* _WORK REQUIRED_: Of the entries below, return exactly those lines that fall between the one containing "VL S91A is predicted" and the one containing "VH L56V + VH", the two end lines included.

* _RECORDS TO PROCESS_:
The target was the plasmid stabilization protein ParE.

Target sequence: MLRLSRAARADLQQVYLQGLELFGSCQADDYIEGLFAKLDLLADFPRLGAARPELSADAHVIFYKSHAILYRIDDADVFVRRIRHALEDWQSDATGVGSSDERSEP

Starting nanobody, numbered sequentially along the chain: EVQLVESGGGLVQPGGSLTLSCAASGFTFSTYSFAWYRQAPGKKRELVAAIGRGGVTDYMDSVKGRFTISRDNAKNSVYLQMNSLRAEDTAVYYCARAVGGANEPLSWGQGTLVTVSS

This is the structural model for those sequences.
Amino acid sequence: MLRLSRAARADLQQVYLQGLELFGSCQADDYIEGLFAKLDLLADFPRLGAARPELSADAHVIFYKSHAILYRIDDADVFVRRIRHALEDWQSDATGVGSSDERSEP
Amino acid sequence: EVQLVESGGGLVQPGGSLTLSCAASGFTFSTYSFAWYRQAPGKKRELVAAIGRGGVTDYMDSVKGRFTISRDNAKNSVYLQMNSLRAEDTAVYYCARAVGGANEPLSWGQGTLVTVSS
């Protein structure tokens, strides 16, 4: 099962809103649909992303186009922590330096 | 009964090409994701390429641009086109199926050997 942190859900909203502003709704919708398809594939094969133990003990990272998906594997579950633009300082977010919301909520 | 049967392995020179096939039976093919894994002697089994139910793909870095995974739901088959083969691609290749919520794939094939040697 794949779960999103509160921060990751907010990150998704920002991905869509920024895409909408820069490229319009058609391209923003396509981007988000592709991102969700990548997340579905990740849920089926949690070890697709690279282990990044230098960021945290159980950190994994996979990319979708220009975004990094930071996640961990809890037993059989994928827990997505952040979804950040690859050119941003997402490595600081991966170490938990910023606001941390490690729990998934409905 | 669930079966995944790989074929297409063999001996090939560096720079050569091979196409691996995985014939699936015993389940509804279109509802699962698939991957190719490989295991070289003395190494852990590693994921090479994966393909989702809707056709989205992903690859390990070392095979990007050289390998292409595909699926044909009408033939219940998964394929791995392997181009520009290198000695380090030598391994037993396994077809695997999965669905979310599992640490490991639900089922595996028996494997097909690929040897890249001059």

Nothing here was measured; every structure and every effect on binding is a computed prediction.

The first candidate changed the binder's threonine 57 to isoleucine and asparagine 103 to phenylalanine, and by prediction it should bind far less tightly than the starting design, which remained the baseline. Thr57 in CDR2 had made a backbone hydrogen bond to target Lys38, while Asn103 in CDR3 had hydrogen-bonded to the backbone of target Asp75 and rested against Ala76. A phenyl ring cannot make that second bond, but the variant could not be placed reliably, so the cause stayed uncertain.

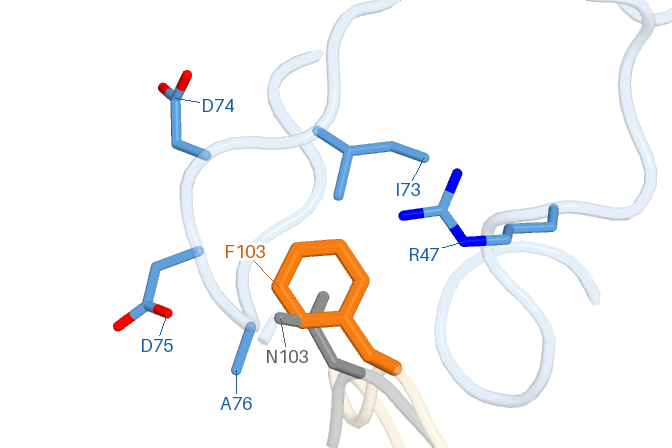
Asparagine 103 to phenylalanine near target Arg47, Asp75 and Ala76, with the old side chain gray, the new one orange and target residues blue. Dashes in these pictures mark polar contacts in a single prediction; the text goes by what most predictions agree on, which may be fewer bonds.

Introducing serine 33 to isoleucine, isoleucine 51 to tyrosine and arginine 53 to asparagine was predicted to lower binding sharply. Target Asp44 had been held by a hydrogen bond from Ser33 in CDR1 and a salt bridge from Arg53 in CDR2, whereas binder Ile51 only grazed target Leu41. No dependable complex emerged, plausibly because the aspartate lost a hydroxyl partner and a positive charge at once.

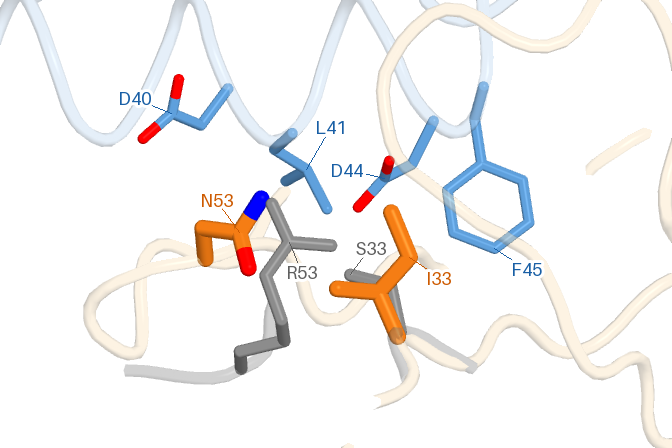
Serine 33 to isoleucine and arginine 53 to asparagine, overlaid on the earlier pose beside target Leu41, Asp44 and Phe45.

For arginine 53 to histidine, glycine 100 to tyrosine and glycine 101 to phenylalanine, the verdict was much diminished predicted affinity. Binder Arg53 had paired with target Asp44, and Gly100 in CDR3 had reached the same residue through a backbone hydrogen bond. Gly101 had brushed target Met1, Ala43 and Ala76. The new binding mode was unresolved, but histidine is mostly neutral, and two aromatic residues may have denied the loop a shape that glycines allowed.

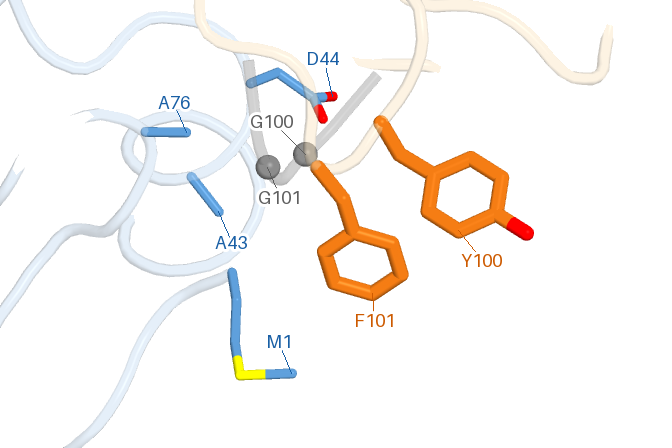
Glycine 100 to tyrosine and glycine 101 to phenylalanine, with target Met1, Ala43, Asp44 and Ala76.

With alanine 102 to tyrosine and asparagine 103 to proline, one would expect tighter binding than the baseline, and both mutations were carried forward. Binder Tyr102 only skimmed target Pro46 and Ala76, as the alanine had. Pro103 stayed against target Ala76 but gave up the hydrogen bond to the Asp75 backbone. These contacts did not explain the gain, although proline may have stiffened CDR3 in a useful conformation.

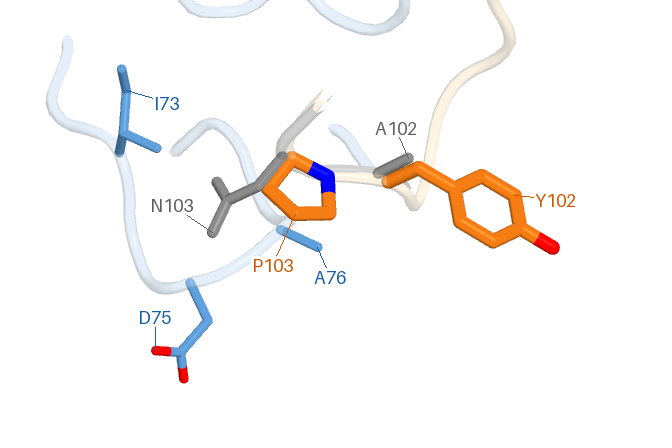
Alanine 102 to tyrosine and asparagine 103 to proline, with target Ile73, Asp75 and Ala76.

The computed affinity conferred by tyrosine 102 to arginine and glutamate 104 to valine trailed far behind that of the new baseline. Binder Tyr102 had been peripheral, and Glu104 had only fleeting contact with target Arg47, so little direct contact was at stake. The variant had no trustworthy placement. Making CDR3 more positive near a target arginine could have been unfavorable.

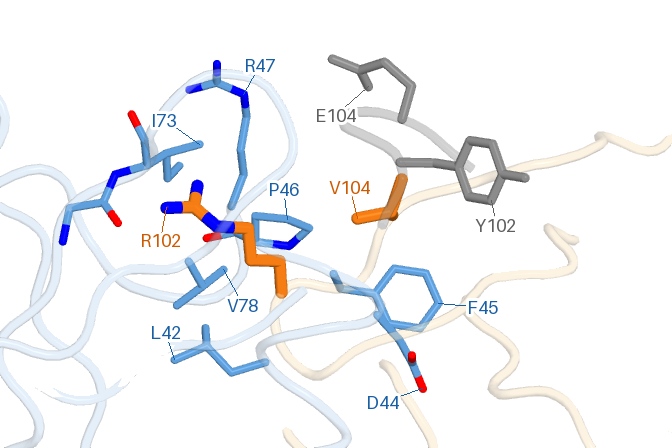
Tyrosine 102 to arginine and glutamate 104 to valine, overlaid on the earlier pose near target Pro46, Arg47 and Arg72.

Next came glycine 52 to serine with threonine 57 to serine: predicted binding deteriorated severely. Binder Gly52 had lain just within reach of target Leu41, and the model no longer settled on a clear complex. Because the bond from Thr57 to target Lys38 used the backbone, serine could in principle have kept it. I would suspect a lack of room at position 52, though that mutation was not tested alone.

--

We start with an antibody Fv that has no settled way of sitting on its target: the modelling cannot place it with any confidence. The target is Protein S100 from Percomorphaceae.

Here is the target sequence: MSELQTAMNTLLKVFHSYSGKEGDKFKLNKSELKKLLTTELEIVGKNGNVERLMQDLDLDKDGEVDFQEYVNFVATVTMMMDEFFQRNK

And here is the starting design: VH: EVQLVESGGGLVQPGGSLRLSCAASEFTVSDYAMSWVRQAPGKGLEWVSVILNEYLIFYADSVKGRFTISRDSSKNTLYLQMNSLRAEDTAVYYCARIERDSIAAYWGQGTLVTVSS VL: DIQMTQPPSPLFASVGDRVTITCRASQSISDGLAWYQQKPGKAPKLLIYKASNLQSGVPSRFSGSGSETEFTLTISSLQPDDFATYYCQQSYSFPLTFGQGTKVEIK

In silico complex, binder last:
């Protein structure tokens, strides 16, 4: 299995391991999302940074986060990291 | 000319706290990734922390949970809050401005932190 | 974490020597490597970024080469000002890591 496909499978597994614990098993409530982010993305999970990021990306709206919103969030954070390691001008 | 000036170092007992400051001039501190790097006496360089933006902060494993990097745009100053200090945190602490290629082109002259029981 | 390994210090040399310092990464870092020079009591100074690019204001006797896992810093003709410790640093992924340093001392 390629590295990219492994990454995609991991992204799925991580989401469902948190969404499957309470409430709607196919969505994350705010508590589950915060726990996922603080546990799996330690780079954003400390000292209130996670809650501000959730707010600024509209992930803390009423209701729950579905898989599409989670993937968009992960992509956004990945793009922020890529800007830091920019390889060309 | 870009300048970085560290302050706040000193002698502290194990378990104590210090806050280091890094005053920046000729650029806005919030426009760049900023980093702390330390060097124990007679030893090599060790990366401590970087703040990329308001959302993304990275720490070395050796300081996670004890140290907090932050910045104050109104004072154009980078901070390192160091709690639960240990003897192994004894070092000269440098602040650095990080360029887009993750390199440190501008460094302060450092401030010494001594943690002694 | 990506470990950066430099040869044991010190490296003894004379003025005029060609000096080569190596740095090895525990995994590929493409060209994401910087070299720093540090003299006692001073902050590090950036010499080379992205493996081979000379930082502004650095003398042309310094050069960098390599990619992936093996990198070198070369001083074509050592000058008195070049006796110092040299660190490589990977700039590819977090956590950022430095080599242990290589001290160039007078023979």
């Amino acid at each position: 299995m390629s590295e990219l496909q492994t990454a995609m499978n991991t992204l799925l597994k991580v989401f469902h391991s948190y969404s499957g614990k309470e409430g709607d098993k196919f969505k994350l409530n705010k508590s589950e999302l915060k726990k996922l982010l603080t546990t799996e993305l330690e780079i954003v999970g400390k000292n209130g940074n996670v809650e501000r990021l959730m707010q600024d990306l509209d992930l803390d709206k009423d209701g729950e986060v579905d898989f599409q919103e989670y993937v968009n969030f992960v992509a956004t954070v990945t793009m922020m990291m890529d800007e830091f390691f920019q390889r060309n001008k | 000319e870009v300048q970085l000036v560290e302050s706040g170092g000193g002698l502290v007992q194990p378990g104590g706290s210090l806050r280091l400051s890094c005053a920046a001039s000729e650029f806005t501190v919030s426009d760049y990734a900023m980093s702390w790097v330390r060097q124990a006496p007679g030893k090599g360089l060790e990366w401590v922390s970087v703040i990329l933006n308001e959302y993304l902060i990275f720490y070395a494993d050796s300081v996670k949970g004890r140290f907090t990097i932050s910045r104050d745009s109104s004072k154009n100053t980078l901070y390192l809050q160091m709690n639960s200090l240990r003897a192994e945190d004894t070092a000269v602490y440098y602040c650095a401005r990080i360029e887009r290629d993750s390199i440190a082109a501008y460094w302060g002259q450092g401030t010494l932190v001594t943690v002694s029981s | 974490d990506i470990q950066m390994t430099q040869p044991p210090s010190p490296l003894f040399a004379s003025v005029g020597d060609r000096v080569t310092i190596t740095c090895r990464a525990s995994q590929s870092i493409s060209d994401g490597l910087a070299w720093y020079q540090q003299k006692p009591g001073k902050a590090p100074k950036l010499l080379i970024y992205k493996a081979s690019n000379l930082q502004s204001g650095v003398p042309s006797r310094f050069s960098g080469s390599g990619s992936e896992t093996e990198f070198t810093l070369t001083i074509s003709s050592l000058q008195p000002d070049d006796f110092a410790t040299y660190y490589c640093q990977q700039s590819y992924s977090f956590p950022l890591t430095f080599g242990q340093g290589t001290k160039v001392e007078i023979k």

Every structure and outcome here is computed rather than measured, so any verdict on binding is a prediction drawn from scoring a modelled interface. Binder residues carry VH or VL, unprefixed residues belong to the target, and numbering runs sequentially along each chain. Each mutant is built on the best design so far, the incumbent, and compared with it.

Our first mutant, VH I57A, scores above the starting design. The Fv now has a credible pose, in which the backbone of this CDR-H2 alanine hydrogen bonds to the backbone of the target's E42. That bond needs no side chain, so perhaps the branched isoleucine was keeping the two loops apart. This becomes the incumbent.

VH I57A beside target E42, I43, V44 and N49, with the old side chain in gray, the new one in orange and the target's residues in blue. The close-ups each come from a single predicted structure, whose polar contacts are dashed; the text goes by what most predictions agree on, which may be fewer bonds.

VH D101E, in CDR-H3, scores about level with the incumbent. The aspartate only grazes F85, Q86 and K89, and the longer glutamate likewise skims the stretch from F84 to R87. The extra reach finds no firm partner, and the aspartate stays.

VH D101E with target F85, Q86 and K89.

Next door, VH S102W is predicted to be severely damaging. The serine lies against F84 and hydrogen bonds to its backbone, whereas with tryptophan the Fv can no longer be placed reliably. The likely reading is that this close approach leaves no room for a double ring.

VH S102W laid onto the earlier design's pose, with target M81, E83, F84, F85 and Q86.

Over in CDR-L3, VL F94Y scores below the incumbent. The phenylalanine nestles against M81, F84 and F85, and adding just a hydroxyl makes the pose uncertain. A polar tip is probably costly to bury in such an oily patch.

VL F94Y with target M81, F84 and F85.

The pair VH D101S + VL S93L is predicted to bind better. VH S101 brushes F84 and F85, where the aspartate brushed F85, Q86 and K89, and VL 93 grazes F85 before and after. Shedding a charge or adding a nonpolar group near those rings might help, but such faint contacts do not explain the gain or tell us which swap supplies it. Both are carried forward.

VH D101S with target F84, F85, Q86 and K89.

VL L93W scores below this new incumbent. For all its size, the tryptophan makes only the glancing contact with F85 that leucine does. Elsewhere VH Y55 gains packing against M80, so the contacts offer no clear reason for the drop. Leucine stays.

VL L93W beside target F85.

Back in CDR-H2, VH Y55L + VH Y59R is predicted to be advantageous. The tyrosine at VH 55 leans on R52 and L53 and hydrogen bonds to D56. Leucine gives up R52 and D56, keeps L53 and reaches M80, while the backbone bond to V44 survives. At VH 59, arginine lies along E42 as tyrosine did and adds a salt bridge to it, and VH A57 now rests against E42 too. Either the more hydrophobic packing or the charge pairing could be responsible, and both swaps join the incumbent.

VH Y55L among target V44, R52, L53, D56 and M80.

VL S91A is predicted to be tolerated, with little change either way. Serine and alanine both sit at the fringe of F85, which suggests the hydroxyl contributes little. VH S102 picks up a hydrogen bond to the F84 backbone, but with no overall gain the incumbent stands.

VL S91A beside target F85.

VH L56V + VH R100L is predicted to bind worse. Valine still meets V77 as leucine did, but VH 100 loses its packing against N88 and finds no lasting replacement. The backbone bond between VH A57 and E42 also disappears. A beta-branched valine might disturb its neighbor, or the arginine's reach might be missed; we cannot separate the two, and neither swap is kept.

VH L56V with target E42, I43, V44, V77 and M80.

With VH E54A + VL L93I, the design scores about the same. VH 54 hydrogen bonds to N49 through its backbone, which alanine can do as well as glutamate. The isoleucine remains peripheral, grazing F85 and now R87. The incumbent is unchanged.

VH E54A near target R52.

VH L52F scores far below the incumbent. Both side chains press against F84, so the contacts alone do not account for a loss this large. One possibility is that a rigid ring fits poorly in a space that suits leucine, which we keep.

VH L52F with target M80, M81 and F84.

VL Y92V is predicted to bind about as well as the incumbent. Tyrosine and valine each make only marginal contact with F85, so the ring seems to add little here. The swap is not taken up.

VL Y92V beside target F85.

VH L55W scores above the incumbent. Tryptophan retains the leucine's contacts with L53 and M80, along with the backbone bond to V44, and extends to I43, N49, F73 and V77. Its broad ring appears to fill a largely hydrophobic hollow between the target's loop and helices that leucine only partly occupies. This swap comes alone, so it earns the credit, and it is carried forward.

...

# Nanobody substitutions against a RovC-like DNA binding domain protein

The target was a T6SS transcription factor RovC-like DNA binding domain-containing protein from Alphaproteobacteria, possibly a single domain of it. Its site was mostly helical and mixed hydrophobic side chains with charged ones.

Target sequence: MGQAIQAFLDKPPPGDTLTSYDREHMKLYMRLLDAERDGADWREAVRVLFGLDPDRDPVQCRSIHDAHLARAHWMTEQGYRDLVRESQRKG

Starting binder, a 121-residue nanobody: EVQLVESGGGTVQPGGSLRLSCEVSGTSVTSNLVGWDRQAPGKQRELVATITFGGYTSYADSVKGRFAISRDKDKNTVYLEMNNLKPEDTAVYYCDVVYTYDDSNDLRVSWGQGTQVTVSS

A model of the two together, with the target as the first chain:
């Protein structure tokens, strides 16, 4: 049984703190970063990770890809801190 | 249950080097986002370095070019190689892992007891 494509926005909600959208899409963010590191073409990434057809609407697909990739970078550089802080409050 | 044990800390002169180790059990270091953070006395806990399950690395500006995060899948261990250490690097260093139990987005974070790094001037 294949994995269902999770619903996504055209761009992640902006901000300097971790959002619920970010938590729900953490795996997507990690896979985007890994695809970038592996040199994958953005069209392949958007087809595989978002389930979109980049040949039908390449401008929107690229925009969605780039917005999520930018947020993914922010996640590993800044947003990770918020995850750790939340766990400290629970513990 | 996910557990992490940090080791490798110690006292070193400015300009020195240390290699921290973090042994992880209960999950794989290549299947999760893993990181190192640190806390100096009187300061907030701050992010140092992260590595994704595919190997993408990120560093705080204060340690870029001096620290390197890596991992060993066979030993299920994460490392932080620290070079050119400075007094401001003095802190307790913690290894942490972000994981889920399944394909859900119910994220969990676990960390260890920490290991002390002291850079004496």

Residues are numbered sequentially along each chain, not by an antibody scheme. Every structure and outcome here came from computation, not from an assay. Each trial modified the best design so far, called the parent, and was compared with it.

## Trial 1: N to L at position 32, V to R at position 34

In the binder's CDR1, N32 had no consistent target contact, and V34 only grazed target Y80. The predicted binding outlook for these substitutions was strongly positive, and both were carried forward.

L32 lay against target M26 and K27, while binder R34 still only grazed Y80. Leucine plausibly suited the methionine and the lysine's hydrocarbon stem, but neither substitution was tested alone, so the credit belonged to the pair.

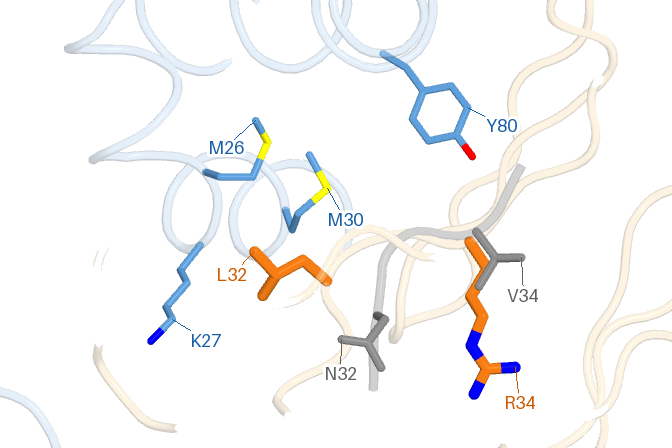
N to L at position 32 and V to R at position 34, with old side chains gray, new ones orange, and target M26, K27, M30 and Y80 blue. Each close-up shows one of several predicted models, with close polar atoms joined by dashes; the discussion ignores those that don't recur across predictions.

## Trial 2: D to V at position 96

* _RESPONSE TO THE EXERCISE_:
VL S91A is predicted to be tolerated, with little change either way. Serine and alanine both sit at the fringe of F85, which suggests the hydroxyl contributes little. VH S102 picks up a hydrogen bond to the F84 backbone, but with no overall gain the incumbent stands.

VL S91A beside target F85.

VH L56V + VH R100L is predicted to bind worse. Valine still meets V77 as leucine did, but VH 100 loses its packing against N88 and finds no lasting replacement. The backbone bond between VH A57 and E42 also disappears. A beta-branched valine might disturb its neighbor, or the arginine's reach might be missed; we cannot separate the two, and neither swap is kept.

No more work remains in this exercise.